Фек кашлянул. И началось. Фрейшлаг пнул ногой бомбу-вонючку, и она покатилась к стене. Коротким, незаметным движением я швырнул под парты целую горсть пистонов-хлопушек. Фек покатил вторую бомбу, а я, с помощью привязанной к ноге нитки, начал шуршать бумажным комком под одной из задних пустых парт.

— Кто это там шуршит?! — пронзительно взвизгнул обер-штудиенрат.

— Да, это кто там шуршит? — жалобно прошелестел профессор Вальдфогель, глядя в угол, откуда доносился подозрительный шум.

— Разве у вас в классе мыши?… Что тут у вас…»

— …происходит, — по-видимому, сказал еще карлик, но его голос заглушил взрыв повального чихания, охватившего весь класс. Это Фек, делая вид, что сморкается, распылил через бумажную трубочку целый пакетик чихательного порошка. Под аккомпанемент чиханья карлик быстро обернулся и, с усилием переводя дыхание, распахнул окно.

— Открыть все окна! Позовите педеля, профессор! Всем выйти из-за парт! Обыскать карманы!

Бомбы-вонючки распространяли ужасающее зловоние; не переставая чихать, мы выскочили из-за парт, то тут, то там хлопали пистоны.

Профессор Вальдфогель вместе с педелем обходил наши ряды, обыскивая карманы.

— Эх, жаль! — шепнул мне Фек. — Надо было подбросить что-нибудь «книжным червям» и этим графам.

Карлик, не попрощавшись, вышел вместе с педелем.

У порога он бросил через плечо:

— Мы расследуем это дело! Неслыханный скандал!

Он швырнул эти слова в лицо профессору Вальдфогелю; старик пошатнулся и схватился за стул. Он долго сидел с поникшей головой, воротник его сюртука оттопырился на затылке.

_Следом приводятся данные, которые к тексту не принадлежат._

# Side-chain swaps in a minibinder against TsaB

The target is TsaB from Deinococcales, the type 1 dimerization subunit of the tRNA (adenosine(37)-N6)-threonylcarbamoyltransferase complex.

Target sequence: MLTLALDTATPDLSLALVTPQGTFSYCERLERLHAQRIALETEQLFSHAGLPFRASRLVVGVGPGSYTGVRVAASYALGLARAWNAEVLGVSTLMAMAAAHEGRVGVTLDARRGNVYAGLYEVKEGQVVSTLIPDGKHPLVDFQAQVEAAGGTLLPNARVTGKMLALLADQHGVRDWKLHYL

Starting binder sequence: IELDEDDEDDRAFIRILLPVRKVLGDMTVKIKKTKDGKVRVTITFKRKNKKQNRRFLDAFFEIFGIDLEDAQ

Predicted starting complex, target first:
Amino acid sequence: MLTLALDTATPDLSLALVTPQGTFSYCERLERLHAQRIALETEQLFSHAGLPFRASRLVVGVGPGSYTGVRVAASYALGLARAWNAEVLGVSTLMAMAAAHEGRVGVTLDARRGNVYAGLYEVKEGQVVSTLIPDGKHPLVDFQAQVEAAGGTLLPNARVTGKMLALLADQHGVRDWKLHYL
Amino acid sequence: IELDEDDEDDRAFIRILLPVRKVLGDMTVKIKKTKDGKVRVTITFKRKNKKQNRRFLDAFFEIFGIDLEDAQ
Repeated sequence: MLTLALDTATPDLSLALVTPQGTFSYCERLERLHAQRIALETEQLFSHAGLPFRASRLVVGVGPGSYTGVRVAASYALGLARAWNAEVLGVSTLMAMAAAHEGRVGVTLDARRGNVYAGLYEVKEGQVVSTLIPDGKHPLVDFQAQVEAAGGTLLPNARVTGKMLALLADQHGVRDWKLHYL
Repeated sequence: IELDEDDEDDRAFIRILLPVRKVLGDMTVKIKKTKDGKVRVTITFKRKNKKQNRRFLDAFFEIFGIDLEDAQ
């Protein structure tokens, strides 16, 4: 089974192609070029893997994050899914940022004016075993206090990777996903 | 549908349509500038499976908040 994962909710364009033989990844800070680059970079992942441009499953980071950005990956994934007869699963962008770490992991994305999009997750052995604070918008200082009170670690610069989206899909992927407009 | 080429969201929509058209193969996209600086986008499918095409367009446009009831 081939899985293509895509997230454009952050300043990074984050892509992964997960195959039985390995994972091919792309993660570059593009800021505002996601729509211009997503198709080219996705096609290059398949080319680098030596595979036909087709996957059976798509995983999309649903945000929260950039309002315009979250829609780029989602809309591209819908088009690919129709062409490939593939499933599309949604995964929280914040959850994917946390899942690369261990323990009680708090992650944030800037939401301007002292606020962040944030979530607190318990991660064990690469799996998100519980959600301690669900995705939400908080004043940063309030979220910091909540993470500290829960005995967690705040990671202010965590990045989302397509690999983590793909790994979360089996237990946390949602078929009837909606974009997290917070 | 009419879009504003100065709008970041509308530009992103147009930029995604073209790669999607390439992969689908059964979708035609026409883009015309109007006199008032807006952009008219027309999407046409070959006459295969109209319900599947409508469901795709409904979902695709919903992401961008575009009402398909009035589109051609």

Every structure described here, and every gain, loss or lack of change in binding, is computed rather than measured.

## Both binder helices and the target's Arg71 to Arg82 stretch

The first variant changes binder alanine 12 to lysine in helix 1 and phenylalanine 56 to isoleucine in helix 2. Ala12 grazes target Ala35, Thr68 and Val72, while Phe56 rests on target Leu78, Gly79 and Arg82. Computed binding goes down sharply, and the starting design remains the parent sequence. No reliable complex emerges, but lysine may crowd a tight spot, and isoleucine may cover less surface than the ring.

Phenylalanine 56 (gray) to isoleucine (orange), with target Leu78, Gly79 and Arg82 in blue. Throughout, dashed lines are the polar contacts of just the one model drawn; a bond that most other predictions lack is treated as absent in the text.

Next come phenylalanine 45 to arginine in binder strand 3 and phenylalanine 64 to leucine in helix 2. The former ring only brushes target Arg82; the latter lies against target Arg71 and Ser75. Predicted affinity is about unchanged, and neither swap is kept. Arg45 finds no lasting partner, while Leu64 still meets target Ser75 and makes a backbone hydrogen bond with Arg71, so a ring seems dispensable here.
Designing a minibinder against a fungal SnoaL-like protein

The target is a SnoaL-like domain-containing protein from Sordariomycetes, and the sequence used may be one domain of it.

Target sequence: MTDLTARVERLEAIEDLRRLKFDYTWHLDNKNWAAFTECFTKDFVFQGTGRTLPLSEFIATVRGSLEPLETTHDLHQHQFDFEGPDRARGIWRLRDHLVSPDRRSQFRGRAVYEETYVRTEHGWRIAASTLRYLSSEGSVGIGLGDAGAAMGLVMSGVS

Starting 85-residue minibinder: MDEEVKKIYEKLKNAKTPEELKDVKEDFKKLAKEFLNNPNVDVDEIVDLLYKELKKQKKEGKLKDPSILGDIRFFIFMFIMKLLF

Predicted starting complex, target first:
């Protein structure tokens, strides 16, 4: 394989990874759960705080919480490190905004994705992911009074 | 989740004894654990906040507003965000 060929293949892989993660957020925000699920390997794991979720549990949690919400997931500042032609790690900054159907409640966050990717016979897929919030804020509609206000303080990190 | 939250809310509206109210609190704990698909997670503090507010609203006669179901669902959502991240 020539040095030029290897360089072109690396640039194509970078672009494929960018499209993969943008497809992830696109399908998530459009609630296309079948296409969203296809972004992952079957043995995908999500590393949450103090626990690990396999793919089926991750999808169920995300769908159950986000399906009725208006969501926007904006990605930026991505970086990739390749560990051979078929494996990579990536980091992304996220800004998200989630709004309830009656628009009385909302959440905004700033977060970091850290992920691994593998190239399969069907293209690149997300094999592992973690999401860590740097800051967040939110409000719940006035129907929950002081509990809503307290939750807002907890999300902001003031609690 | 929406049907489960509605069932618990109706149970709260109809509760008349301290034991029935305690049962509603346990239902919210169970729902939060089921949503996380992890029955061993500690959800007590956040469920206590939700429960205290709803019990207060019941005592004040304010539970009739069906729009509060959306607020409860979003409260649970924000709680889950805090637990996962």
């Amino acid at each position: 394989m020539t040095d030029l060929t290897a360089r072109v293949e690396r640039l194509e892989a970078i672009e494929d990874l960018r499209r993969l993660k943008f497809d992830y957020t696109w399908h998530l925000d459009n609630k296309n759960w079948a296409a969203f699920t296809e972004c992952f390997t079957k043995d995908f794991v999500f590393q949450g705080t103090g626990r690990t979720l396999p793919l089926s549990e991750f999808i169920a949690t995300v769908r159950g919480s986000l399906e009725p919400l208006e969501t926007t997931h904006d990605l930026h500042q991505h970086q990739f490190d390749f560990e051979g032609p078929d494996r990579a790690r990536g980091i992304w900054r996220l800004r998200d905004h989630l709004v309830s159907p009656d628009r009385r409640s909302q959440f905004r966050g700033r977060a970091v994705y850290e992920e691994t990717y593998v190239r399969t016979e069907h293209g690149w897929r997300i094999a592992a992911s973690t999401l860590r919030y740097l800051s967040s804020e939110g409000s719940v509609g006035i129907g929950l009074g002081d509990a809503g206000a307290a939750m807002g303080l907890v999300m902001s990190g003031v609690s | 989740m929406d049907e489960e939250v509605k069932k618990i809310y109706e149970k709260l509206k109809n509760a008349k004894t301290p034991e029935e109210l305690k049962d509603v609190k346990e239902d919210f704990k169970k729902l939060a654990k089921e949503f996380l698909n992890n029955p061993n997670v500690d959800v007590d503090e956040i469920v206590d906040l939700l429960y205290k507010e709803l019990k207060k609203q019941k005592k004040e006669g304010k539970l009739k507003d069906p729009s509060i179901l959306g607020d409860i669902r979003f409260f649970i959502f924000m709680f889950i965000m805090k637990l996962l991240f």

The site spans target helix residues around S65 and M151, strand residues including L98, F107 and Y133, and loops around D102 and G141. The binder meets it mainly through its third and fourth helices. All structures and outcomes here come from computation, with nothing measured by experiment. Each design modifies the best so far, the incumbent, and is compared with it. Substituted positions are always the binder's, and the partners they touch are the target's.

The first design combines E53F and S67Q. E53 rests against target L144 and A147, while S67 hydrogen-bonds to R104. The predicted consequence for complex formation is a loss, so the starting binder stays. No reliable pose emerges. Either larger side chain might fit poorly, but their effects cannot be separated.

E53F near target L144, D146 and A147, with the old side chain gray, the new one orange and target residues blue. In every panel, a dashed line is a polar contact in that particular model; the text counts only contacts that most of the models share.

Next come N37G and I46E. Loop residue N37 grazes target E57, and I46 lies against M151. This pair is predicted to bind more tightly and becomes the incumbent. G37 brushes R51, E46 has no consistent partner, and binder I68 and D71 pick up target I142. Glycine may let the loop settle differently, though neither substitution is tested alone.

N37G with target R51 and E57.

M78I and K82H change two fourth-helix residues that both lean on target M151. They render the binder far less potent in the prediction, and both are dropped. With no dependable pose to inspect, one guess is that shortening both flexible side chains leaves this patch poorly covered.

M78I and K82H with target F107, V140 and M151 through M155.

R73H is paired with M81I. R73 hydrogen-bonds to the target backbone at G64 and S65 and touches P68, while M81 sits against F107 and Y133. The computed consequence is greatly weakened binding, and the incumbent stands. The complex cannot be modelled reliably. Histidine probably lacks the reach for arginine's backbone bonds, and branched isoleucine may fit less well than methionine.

Фек громко, так что профессор не мог не услышать, сказал:

— Да — с головой и потрохами!

Мы шатались по Английскому парку. На этот раз мы потащили с собой Левенштейна и заставили его скатиться вместе с нами с Моноптероса. В кафе у «Китайской башни» мы заказали пиво и папиросы. Левенштейну пришлось петь вместе с нами;

Тупость, тупость, ты — моя услада,
Тупость, тупость, ты — моя отрада!

— Фрейлейн, платит этот господин! — Фек кивнул на меня.

Пришлось выложить на стол две монеты по одной марке.

Мы сорвали с Левенштейна очки.

— Вот чем он думает! — Мы удивленно их рассматривали, с любопытством ощупывали стекла, надевали очки на нос и старались «думать». У нас разболелись глаза, и мы вернули очки Левенштейну. Он тщательно протер их, точно мы замутили его мысли.

Оставшуюся у меня пятимарковую монету опять-таки забрал Фек:

— Ну вот, теперь мы квиты! — сказал он, сунув монету в жилетный карман, потом встал и потянулся. — Объявляю празднование победы законченным. У кого есть деньги, тот может продолжить его в кабачке «Бахус»… Шикарные женщины… Пять марок за номер…

Спустя несколько недель профессор Вальдфогель получил отставку. Уже заранее распространился слух, что он даст в этот день свой последний урок математики. «Пробил его последний час», — торжествовал Фек. В конце урока, когда в коридоре раздался звонок, профессор Вальдфогель сошел с кафедры.